YOUR GOAL:
Repeat nothing but the lines below running from the one containing "Modeller: The prediction favours" to the one containing "T105G with target N82.". Keep both end lines.

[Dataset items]
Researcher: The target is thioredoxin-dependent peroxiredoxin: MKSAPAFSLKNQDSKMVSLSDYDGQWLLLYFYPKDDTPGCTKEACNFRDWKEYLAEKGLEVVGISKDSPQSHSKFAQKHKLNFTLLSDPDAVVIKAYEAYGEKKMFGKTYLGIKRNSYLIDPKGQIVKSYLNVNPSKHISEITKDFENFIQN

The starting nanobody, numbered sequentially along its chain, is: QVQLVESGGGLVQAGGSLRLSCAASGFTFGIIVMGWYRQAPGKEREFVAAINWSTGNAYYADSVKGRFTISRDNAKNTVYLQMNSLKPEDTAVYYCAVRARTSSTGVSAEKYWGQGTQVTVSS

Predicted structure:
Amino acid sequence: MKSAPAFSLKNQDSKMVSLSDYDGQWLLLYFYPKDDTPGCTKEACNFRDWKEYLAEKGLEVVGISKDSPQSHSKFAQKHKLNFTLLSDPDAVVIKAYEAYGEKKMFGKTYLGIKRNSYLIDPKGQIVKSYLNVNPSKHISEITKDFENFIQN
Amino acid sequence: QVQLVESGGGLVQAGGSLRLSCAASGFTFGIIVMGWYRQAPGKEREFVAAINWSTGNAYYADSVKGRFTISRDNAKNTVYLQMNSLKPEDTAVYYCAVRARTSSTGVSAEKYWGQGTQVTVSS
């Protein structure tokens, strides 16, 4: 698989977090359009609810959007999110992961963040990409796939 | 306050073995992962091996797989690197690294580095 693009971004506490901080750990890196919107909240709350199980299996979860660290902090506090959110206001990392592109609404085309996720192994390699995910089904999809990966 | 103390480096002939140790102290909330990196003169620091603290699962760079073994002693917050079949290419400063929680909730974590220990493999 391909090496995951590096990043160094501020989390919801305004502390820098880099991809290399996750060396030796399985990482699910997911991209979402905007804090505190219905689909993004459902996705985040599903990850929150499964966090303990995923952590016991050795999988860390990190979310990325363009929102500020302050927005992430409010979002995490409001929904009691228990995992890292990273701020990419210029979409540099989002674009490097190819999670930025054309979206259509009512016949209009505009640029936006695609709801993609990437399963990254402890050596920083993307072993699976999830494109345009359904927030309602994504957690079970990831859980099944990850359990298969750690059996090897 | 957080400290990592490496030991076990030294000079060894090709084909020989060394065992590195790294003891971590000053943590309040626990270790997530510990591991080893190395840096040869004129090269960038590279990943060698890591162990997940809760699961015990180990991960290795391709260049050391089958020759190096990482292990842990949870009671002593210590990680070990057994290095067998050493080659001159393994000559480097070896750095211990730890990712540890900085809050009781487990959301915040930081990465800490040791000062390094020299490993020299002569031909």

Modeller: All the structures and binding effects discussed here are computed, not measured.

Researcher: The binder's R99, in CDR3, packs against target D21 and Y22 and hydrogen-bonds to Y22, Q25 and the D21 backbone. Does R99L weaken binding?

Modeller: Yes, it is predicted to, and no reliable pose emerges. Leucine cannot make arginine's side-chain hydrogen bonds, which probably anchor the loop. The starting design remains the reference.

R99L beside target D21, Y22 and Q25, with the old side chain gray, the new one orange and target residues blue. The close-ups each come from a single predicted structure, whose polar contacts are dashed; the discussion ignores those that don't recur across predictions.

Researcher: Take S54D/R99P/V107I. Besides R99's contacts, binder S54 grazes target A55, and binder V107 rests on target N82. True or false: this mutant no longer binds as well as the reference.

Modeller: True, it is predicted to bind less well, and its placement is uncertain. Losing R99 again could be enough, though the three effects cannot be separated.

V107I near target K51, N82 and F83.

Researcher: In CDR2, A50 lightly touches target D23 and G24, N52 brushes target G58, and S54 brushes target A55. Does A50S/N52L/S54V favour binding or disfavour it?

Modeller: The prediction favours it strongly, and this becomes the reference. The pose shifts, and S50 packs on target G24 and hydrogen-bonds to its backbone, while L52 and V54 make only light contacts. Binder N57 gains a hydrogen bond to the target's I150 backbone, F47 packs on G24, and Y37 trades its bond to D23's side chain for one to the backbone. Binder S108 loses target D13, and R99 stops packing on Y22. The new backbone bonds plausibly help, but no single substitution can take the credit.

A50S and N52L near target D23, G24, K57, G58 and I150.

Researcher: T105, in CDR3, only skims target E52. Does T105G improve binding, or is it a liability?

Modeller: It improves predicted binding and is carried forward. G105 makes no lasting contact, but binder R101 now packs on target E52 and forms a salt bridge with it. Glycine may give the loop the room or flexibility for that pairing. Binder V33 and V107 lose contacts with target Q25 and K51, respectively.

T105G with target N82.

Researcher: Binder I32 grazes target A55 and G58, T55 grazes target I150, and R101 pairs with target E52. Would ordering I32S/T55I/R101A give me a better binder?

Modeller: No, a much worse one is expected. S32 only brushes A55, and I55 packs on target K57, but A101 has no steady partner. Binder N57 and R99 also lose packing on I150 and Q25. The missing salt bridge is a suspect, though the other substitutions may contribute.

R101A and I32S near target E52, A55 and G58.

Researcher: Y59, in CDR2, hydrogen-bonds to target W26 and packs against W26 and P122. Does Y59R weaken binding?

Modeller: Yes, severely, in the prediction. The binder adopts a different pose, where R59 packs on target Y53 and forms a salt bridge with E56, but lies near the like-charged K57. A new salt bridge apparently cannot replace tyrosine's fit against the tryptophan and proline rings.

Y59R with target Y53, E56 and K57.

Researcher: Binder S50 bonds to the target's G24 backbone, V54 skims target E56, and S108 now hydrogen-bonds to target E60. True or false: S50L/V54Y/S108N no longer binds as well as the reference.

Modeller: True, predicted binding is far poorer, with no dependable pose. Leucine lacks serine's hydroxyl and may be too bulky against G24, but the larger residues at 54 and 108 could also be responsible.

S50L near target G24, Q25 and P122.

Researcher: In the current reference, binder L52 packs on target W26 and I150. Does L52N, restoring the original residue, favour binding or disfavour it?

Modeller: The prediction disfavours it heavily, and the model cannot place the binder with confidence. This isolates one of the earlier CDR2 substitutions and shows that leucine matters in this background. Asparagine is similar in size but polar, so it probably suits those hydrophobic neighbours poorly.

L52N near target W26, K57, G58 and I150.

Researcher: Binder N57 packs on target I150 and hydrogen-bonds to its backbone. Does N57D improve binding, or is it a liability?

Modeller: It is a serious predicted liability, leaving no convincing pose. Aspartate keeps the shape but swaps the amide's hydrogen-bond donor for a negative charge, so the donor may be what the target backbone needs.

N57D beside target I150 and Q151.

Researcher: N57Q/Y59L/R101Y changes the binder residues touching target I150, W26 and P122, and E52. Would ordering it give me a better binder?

---

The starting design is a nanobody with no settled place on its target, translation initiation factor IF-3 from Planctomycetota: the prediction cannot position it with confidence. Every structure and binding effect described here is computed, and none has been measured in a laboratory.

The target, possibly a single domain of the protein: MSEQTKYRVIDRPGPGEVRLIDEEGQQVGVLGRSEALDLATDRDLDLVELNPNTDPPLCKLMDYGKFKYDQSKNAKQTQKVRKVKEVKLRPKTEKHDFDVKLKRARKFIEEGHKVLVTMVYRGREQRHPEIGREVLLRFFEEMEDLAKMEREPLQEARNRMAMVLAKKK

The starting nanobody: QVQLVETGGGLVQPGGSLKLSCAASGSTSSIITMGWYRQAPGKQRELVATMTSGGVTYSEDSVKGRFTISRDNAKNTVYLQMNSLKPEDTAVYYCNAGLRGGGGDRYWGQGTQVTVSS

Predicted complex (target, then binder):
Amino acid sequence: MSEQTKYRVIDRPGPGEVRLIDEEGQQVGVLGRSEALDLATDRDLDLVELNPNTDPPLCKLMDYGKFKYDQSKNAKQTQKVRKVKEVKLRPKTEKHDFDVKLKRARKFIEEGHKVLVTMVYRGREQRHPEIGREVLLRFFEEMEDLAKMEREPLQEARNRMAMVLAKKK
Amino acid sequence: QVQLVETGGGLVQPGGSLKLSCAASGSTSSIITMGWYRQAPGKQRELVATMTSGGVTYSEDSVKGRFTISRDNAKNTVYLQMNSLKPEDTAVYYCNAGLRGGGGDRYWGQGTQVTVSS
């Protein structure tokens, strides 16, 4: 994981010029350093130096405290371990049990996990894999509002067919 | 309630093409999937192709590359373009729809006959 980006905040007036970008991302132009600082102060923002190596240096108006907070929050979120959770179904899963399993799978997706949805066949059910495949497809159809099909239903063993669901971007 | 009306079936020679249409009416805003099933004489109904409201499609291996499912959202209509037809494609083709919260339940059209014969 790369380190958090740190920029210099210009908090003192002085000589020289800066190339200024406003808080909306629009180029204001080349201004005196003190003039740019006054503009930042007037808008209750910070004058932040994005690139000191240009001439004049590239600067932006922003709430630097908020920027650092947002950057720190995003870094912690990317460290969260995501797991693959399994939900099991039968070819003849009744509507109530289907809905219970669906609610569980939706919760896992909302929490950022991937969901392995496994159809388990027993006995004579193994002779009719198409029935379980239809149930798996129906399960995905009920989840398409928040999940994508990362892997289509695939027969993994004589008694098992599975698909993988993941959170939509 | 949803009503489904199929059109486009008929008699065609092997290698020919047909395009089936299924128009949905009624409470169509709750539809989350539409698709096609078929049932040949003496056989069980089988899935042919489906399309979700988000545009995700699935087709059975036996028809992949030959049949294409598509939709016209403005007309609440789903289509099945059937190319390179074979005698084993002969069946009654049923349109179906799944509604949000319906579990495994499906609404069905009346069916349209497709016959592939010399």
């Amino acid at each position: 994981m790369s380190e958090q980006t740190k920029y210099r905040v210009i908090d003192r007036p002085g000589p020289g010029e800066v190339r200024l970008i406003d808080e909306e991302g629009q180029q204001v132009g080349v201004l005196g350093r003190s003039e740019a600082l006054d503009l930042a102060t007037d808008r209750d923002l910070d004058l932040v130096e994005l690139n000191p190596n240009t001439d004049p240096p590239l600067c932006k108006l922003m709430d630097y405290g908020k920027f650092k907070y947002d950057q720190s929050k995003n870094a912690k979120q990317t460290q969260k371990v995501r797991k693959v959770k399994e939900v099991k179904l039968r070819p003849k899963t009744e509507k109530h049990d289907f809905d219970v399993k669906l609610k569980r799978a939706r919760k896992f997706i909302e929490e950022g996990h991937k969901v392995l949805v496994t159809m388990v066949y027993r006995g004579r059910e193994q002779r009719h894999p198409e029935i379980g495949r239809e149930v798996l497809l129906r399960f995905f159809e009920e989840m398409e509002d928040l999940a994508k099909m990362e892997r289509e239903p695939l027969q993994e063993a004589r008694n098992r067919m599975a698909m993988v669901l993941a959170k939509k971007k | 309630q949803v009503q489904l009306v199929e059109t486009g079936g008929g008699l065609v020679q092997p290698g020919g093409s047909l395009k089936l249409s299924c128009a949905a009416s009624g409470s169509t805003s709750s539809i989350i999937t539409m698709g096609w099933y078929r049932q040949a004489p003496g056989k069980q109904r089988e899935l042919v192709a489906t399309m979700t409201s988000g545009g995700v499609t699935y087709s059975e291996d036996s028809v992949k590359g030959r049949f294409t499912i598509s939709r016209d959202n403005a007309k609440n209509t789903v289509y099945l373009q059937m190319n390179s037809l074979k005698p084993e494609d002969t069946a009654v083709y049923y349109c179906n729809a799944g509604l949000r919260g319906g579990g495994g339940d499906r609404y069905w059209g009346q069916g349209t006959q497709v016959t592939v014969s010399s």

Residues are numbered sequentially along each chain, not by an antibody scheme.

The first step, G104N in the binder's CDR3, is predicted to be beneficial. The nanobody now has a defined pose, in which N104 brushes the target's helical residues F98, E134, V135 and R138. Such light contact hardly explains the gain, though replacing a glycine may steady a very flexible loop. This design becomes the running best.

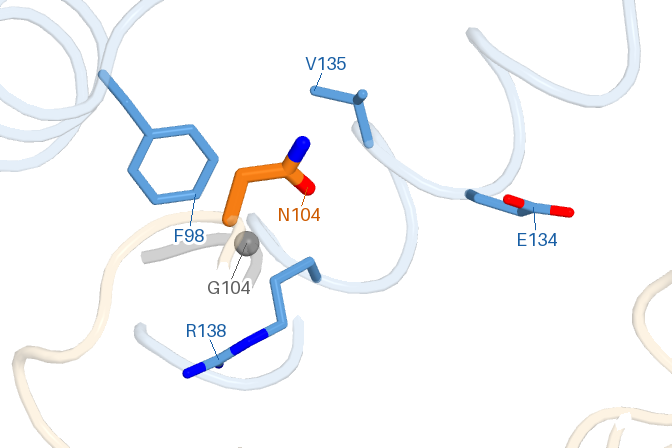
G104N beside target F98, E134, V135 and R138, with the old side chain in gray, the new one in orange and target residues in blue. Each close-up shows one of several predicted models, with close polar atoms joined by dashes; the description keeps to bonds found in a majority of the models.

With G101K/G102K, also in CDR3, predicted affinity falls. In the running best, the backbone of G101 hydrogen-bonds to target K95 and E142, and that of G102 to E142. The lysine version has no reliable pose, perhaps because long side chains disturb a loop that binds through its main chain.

YOUR SOLUTION:
Modeller: The prediction favours it strongly, and this becomes the reference. The pose shifts, and S50 packs on target G24 and hydrogen-bonds to its backbone, while L52 and V54 make only light contacts. Binder N57 gains a hydrogen bond to the target's I150 backbone, F47 packs on G24, and Y37 trades its bond to D23's side chain for one to the backbone. Binder S108 loses target D13, and R99 stops packing on Y22. The new backbone bonds plausibly help, but no single substitution can take the credit.

A50S and N52L near target D23, G24, K57, G58 and I150.

Researcher: T105, in CDR3, only skims target E52. Does T105G improve binding, or is it a liability?

Modeller: It improves predicted binding and is carried forward. G105 makes no lasting contact, but binder R101 now packs on target E52 and forms a salt bridge with it. Glycine may give the loop the room or flexibility for that pairing. Binder V33 and V107 lose contacts with target Q25 and K51, respectively.

T105G with target N82.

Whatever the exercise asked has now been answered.